LNCaP cells were grown in media with 100 μM azidosugar for 48 hours to label carbohydrate moieties with a reactive azide-group used for downstream ligation click chemistry, and compared to untreated controls. Cells were harvested for RNA isolation using rigorous methods (acid-phenol extraction, silica column purification, DNase I, Proteinase K, Mucinase, LiCl ethanol precipitation) and RNA was separated into large (>200 nt) and small (<200 nt) fractions (mirVana miRNA Isolation Kit). RNA was reacted with DBCO-biotin at 55˚C for 10 min to covalently ligate a biotin tag onto azide-labeled glycans. Biotin-labeled RNA was separated on a denaturing agarose gel, transferred onto a nitrocellulose membrane, and crosslinked. The northern blot was hybridized with a fluorescent-tagged streptavidin for visualization (Odyssey scanner). For subcellular fractionation studies, LNCaP cells were metabolically labeled and fractionated into cytoplasmic, membrane, soluble nuclear, chromatin bound nuclear, and cytoskeletal fractions (Thermo Subcellular Fractionation Kit). RNA was isolated for click chemistry and glycoRNA imaging. Western blot verified subcellular marker expression of the fractions.

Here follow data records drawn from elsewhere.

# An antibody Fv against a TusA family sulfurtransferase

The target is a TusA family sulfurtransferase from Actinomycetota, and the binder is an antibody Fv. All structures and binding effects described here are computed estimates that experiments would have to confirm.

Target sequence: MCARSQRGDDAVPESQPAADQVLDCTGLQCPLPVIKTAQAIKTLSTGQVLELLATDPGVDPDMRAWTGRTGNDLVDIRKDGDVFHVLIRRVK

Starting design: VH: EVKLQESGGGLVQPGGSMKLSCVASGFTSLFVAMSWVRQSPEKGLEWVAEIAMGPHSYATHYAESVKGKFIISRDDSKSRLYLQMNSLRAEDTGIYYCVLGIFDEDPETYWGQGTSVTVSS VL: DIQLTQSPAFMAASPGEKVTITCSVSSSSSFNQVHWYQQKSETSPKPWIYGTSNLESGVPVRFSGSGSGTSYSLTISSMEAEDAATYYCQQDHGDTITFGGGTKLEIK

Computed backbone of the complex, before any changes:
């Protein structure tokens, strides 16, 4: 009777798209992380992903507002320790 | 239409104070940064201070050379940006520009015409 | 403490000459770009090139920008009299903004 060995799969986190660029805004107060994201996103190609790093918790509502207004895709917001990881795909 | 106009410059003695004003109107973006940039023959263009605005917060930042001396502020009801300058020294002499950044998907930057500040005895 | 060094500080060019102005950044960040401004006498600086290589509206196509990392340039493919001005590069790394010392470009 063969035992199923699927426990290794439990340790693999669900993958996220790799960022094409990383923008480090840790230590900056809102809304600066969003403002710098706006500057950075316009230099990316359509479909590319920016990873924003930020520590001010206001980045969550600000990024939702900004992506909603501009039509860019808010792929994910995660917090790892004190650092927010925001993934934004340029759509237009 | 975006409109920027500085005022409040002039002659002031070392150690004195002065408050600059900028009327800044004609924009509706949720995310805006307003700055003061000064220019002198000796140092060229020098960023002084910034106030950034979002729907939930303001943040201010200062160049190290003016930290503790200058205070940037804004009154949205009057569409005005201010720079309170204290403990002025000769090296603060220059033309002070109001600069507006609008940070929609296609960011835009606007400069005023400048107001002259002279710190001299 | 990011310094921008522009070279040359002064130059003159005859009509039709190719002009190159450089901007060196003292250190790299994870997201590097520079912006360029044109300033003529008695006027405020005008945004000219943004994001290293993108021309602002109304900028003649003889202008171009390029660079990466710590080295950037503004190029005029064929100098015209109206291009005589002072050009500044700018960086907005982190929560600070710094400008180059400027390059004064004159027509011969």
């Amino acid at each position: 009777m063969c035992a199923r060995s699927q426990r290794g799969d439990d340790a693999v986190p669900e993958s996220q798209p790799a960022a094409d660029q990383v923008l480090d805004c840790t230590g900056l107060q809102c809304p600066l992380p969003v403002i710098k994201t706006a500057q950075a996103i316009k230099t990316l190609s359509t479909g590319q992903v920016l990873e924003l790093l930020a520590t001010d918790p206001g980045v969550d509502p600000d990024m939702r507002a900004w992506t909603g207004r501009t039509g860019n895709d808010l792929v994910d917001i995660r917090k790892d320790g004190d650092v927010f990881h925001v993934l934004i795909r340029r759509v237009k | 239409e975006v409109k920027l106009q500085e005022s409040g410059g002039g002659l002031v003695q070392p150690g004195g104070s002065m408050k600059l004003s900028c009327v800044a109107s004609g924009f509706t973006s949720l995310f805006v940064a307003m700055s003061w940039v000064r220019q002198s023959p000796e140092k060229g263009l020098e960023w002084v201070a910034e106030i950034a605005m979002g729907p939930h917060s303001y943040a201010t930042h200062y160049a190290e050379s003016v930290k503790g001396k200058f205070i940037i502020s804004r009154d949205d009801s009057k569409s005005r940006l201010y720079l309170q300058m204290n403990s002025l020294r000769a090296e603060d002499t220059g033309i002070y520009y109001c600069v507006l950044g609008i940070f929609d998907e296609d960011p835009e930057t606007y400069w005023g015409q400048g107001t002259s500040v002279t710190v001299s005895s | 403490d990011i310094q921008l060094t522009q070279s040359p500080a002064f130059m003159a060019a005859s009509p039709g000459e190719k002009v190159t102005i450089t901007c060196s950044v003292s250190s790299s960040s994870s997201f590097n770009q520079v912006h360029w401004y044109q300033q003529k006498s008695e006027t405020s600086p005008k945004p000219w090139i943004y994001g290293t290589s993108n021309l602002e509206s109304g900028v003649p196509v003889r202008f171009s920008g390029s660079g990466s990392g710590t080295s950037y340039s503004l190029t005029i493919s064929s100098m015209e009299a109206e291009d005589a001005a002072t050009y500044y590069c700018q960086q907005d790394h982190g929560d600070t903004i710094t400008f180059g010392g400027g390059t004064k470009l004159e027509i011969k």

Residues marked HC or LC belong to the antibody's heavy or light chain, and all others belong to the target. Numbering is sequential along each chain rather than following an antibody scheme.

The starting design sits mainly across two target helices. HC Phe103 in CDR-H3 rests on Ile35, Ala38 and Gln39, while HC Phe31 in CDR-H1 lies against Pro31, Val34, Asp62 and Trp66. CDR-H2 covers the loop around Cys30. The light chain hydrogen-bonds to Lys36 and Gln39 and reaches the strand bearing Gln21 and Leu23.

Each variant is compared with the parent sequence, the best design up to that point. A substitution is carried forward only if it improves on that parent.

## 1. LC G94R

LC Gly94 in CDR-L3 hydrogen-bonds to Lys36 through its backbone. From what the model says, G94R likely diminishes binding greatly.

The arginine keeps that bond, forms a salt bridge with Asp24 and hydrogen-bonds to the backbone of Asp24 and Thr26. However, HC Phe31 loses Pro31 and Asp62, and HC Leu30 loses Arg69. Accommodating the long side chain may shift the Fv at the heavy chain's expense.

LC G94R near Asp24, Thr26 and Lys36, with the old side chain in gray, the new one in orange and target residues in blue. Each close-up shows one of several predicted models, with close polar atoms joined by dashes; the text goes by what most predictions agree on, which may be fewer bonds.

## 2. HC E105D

For C. elegans experiments, mixed-stage wild type N2 nematodes were grown on NGM plates containing 1mM azidosugars for 1 week, lysed in liquid Nitrogen with mortar/pestle, and prepared for glycoRNA visualization.

Results

Northern blot indicated small (but not large) glycoRNA expression when LNCaP cells were metabolically labeled with Ac4GalNAz (predominantly O-linked) and Ac4ManNAz (predominantly N-linked), but no/low glycoRNA expression when treated with Ac4GlcNAz (n=4). Our stringent RNA isolation procedures were confirmed to be free of mucin-contamination. GlycoRNA was predominantly noted in the membrane fraction of LNCaP cells labeled with Ac4GalNAz or Ac4ManNAz. GlycoRNA expression correlated with the plasma membrane marker PSMA (Prostate Specific Membrane Antigen) by western blot. C. elegans were verified to express small glycoRNA when grown on Ac4GalNAz (but not Ac4GlcNAz) plates. As expected, no glycoRNA was detected using Ac4ManNAz (sialic acid precursor) plates, since C. elegans do not make sialic acid.

Conclusion

We verified that glycoRNA is heterogeneous and carries both N-linked and O-linked modifications. Moving forward, we will determine how these sugar motifs change in non-malignant vs metastatic PCa cells and will identity glycoRNA by LC-MS/MS and RNA seq. Fractionation studies showed that prostate glycoRNA localized to the cell membrane, and suggests external signaling that could influence disease progression. More refined membrane fractionation, lectin array, and J2 antibodies studies are needed. This is the first report showing that C. elegans express glycoRNAs, implying conserved biological significance. This project will provide novel insights into cancer-associated glycoRNA and lead to new PCa clinical targets.